山域:谷川連峰 谷川岳~茂倉岳
日程:2019年11月2日(土)
メンバー:アッシー
11月の3連休。待望の晴天予報~(^^♪業務命令で土曜出勤や残業の日々から解放され、『いざ、山へ!』と思案。台風の影響の少なかった山域を探し、3年振りに谷川岳へ行く事にした。夏・冬と何度も足を運んだ素晴らしい山。晩秋は初めて・・。出発直前のニュースで紅葉を紹介された映像に心躍らせ、1泊2日の心づもりで自宅を後にする。
深夜、白毛門駐車場に到着。星空を車窓から仰ぎつつ、うとうとした頃に大音量のラジオを鳴らした車が照明とドア全開で隣接停車。他にもまだ空いているスペースはあるのに。『マーフィーの法則か、ついてない』ぼやきながらも、爆睡。あれ?5時出発の筈が5時40分出発に。寝坊~(笑)これも単独行の特権☆
薄暗い中、徒歩で登山指導センターへ向かう。坂道はロープウェイの駐車場待ちの車で長蛇の列。繁忙期の光景を目の当たりにした。登山指導センターの水は元気に流れる。ここ数年、涸れる事もあり、足が向かない理由に。今日は西黒尾根から頂上へ上がり、馬蹄形縦走計画。計画書を投函すると次々に軽装の男性がやって来る。皆さん、ソロ山行。
水3L。16キロ超のザックを担ぎ、呼吸を意識し、静かにそろそろと歩く。後ろからドスドスと足を鳴らす人が来る度に道を譲るのは、自分が突っ込まない為。歩き方で力量は知れる。この道は急登、というより長い。岩場のセクションで使うパワーを温存し、ゆっくり歩く。台風被害で登山道に倒れた巨木を跨ぎ、他は支障なし。
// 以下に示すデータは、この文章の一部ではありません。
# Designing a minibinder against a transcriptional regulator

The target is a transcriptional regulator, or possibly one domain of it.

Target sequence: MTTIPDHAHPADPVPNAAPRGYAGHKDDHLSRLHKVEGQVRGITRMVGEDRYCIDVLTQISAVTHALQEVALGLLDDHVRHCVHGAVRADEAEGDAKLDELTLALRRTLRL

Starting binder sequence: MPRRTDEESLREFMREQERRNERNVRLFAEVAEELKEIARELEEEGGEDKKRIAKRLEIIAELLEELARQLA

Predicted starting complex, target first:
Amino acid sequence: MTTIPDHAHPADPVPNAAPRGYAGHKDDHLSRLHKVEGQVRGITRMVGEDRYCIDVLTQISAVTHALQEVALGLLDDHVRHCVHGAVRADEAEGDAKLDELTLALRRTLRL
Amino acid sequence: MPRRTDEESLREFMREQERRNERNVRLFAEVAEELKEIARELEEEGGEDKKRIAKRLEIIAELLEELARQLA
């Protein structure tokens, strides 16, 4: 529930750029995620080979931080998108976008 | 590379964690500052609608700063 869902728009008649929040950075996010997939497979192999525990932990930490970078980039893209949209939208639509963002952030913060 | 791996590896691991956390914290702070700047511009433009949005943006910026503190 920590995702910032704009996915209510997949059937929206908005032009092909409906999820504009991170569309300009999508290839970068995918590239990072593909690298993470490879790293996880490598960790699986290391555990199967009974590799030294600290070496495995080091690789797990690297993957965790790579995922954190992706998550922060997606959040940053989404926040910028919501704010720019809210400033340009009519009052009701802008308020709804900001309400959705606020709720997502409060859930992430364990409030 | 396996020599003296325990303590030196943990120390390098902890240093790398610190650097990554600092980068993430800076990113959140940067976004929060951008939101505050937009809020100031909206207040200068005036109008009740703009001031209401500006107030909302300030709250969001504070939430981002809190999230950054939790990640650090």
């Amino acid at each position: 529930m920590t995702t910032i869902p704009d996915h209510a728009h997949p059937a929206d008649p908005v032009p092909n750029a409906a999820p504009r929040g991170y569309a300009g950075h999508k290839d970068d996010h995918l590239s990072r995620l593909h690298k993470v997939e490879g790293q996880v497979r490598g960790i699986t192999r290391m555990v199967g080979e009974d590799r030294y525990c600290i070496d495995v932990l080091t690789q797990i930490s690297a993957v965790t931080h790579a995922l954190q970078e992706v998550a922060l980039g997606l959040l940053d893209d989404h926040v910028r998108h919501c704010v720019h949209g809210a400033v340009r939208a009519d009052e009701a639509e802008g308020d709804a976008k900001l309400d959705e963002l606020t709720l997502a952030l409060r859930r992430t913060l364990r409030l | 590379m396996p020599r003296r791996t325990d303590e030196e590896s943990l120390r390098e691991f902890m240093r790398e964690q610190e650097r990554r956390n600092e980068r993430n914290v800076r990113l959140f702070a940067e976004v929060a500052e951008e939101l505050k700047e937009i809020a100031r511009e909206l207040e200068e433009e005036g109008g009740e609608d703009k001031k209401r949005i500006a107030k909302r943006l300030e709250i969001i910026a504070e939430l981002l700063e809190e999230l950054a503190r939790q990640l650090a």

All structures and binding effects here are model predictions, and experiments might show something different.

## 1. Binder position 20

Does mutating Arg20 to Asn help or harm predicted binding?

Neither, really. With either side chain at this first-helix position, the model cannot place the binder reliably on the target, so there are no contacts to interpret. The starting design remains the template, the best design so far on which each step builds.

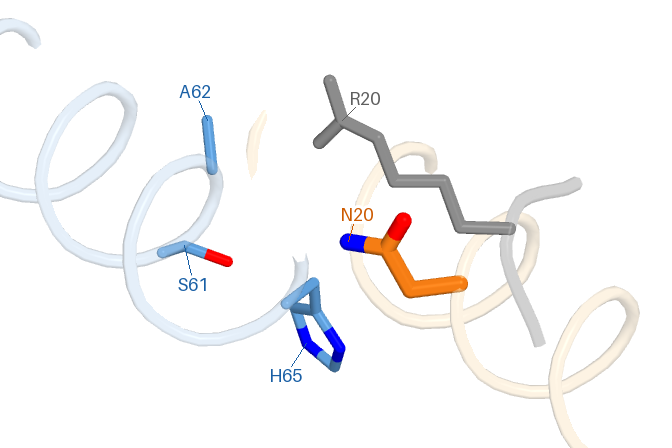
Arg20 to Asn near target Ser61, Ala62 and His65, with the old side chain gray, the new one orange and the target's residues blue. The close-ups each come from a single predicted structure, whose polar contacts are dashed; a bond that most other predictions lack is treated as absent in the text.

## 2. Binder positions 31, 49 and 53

(同じ倒木を上下から撮影)
久しぶりのテント装備は足に堪える。特に岩場でのフラッギング。空身と違って重量が片足にのしかかり筋肉がピキピキ軋んでいる。肩甲骨付近が攣りそうなのは、最近ランジ練習を頑張ったせいなのか?加齢か、それとも職業病?
クライミングの嗜みがあれば、鎖は不要。手もたくさんあり、足も置ける。山道で追い越された中高年ソロの皆さん方は岩場に向かったとたん、ペースダウン。足場も定めず鎖を握って力任せに上がっている。鎖を握った人がまだ乗越していないのに、待ちきれず鎖の端を握り取り付くせっかちさん。更には鎖を握って岩に対峙中の人のすぐ横を、声もかけず空身で駆け上る若者。危険が潜む光景。やってはいけない危険行為を自覚せずに山に入る輩の多い事。もらい事故は回避したい。声をかけあえば済む状況はままあるが、シャイなのか?譲り合い精神は死語か。山での猥雑な世界が見えた。森林限界を超え、高度をあげていくと、周囲の眺望が目に飛び込む。同時に塩分と水分不足なのか、ラクダのコル手前で足に違和感を覚える。往来の邪魔にならない岩場のテラスで長休憩し、様子見。芍薬甘草薬服用。同じ岩場でも、9月に歩いた北アルプス・奥穂高岳縦走より疲労感半端ない。今回は歩荷訓練。梅干・鰹節・とろろ昆布の即席スープでもうひと頑張り。薬と補給で回復。頂上に向かう。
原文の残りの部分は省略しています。